**Exercise directions:**
Pull every line with "Repeated" from the data below and copy it.

Materials provided Start Marker

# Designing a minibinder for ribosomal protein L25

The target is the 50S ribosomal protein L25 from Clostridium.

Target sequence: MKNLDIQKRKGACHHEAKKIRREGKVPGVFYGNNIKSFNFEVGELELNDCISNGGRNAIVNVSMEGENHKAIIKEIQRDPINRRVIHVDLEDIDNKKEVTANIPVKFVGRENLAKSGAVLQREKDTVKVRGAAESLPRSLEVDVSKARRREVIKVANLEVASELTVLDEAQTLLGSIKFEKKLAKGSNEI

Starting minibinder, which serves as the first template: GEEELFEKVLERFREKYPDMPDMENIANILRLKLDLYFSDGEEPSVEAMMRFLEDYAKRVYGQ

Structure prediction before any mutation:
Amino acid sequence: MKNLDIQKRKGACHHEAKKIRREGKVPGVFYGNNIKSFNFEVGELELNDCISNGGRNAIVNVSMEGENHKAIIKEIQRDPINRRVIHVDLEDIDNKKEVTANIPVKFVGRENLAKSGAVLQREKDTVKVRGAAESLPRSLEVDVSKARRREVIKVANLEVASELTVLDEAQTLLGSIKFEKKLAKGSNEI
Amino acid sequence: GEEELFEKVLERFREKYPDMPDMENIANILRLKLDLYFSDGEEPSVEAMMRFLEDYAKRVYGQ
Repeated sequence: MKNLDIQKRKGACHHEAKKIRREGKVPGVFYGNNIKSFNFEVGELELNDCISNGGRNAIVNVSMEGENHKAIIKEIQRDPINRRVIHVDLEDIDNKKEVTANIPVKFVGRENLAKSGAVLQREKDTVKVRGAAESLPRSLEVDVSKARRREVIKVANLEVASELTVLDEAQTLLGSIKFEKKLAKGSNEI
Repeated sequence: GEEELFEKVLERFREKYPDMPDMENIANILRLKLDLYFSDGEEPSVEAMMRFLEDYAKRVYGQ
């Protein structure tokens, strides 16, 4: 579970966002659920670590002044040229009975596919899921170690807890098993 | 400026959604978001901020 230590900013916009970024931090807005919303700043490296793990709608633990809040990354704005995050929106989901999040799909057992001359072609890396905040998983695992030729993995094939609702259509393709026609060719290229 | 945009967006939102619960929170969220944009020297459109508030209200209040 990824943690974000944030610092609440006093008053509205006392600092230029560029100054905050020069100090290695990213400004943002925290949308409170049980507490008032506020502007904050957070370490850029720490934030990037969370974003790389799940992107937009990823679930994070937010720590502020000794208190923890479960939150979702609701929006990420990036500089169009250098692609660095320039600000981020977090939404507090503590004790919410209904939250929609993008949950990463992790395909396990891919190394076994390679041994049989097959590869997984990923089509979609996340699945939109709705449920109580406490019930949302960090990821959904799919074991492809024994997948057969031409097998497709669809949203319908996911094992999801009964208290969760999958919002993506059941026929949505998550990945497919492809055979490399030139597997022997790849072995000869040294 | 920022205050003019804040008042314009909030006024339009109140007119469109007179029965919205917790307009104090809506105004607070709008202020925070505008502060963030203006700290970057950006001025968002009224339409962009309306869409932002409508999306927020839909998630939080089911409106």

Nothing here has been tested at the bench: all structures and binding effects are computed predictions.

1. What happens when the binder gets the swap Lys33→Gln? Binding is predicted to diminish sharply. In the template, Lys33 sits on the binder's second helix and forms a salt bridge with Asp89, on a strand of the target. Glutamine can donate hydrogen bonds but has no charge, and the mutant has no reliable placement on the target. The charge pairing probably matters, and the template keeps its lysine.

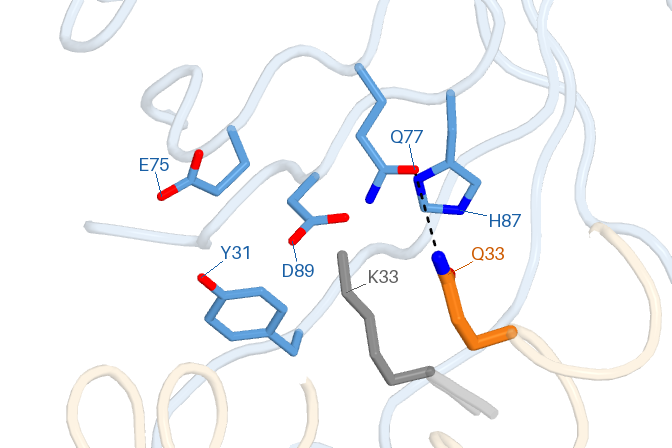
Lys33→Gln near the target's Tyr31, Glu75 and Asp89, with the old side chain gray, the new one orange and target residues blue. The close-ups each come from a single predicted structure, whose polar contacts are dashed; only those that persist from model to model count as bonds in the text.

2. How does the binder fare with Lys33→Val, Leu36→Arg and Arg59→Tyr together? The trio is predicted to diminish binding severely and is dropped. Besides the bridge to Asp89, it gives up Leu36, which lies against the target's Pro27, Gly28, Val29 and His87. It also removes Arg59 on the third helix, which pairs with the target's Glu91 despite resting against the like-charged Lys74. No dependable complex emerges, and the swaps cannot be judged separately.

Materials provided End Marker

**Problem solution:**
Repeated sequence: MKNLDIQKRKGACHHEAKKIRREGKVPGVFYGNNIKSFNFEVGELELNDCISNGGRNAIVNVSMEGENHKAIIKEIQRDPINRRVIHVDLEDIDNKKEVTANIPVKFVGRENLAKSGAVLQREKDTVKVRGAAESLPRSLEVDVSKARRREVIKVANLEVASELTVLDEAQTLLGSIKFEKKLAKGSNEI
Repeated sequence: GEEELFEKVLERFREKYPDMPDMENIANILRLKLDLYFSDGEEPSVEAMMRFLEDYAKRVYGQ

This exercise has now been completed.